Data under study below:

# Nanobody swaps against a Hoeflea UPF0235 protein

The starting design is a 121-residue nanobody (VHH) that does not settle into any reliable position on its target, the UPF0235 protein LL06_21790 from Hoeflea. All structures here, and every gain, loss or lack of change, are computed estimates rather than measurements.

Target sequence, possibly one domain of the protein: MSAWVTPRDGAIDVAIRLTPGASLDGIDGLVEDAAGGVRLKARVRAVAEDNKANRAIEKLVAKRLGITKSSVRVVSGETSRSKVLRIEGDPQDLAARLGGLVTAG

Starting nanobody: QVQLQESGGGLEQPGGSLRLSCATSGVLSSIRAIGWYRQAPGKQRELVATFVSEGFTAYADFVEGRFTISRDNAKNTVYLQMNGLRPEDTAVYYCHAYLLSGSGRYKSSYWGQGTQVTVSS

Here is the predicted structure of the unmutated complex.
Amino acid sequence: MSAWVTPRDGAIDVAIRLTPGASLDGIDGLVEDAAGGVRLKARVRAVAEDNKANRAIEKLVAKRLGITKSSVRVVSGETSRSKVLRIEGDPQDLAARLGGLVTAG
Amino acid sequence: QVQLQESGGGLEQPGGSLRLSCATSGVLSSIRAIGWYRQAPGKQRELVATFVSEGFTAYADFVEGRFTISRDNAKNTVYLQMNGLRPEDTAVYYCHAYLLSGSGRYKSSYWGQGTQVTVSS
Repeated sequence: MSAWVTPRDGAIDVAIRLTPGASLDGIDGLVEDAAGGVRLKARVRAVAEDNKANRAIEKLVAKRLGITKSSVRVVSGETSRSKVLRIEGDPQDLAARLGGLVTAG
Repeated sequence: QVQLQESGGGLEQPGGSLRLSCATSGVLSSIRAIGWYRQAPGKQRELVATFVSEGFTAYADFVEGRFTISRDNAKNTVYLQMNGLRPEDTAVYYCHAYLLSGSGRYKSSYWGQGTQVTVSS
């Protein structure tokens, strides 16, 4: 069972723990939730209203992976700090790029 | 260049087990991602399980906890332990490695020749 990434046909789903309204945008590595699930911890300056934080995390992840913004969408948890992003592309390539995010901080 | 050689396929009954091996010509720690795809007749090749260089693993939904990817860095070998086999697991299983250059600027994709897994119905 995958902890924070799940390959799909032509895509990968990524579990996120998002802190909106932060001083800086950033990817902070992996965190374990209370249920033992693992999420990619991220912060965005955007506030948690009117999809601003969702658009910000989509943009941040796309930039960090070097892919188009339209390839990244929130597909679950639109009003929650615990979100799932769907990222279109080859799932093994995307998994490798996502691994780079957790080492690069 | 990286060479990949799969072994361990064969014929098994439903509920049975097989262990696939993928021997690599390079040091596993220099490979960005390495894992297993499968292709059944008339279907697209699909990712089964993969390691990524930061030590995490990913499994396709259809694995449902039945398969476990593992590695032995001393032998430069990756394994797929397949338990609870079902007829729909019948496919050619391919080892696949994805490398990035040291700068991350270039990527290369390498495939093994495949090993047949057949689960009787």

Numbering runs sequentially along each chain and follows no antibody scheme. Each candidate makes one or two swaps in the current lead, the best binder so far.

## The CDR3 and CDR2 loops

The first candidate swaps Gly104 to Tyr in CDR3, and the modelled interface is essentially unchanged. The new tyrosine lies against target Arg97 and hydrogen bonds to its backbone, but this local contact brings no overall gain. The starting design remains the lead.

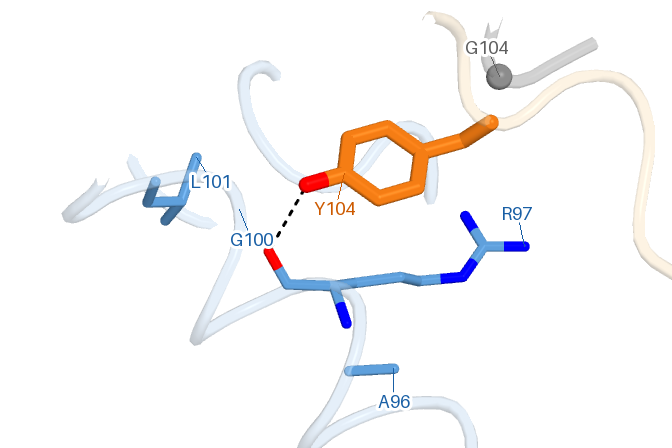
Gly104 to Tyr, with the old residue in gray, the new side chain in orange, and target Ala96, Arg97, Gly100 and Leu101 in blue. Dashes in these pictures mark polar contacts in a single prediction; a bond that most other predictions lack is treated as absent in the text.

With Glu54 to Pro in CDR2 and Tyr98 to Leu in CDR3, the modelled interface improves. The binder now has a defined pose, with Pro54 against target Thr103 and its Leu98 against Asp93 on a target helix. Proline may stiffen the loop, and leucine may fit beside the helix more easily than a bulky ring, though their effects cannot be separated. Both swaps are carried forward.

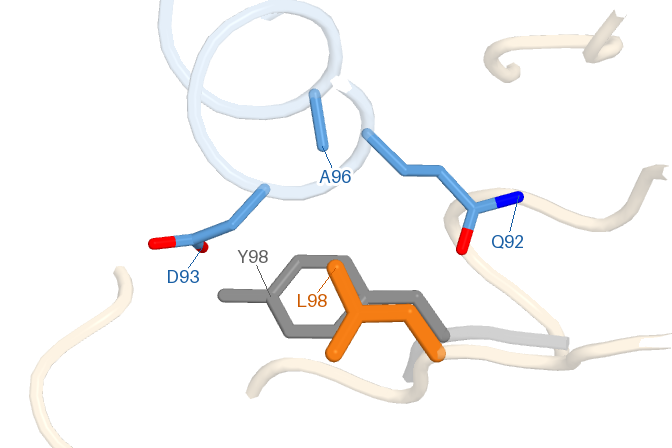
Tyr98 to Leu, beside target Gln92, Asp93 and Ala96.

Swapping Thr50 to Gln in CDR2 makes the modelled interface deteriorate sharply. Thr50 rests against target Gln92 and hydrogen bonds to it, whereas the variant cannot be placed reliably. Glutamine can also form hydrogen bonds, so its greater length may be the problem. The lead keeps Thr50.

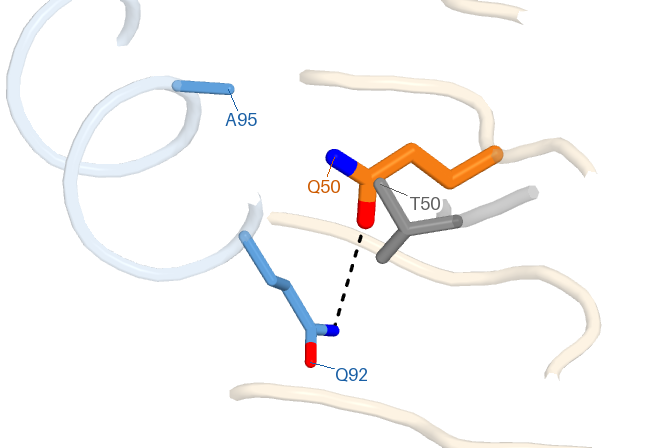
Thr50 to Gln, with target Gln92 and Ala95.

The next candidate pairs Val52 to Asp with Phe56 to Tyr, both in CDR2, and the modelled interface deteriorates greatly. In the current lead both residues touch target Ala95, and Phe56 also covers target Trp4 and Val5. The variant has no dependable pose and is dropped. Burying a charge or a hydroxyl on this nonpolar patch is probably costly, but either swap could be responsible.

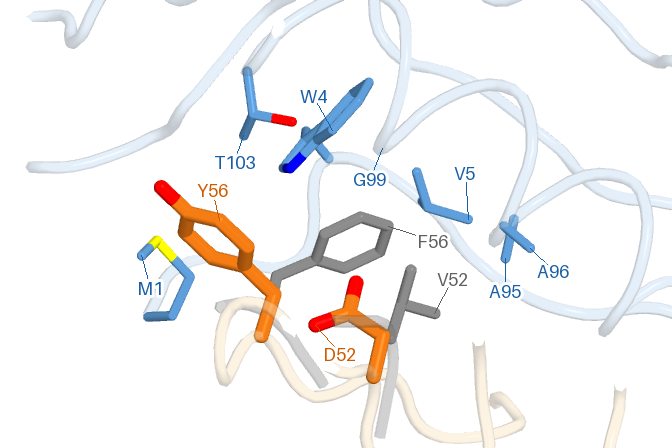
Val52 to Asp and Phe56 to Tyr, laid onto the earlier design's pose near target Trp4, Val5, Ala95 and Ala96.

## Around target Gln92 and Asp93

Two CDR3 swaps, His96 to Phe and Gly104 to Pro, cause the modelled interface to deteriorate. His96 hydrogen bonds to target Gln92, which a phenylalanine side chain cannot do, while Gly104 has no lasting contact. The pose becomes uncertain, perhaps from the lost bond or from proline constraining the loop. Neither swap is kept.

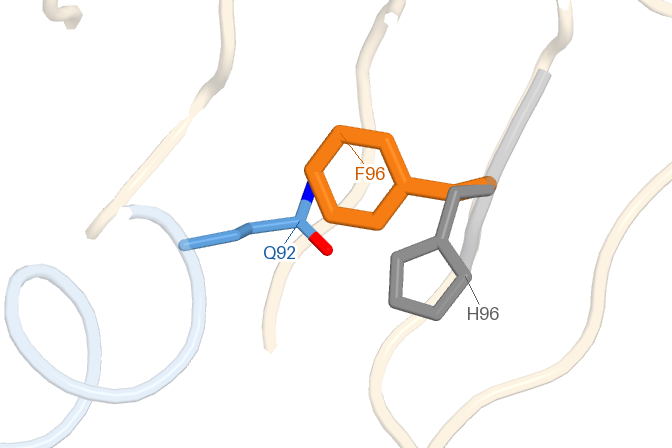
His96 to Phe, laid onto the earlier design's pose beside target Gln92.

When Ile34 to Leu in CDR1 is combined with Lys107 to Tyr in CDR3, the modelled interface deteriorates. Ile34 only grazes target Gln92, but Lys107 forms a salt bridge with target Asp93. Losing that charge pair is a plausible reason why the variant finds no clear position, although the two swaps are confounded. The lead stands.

End of Data under study.

What is being asked: Copy out each line of the material above that holds the word "makes".

Exercise solution:
Numbering runs sequentially along each chain and follows no antibody scheme. Each candidate makes one or two swaps in the current lead, the best binder so far.
Swapping Thr50 to Gln in CDR2 makes the modelled interface deteriorate sharply. Thr50 rests against target Gln92 and hydrogen bonds to it, whereas the variant cannot be placed reliably. Glutamine can also form hydrogen bonds, so its greater length may be the problem. The lead keeps Thr50.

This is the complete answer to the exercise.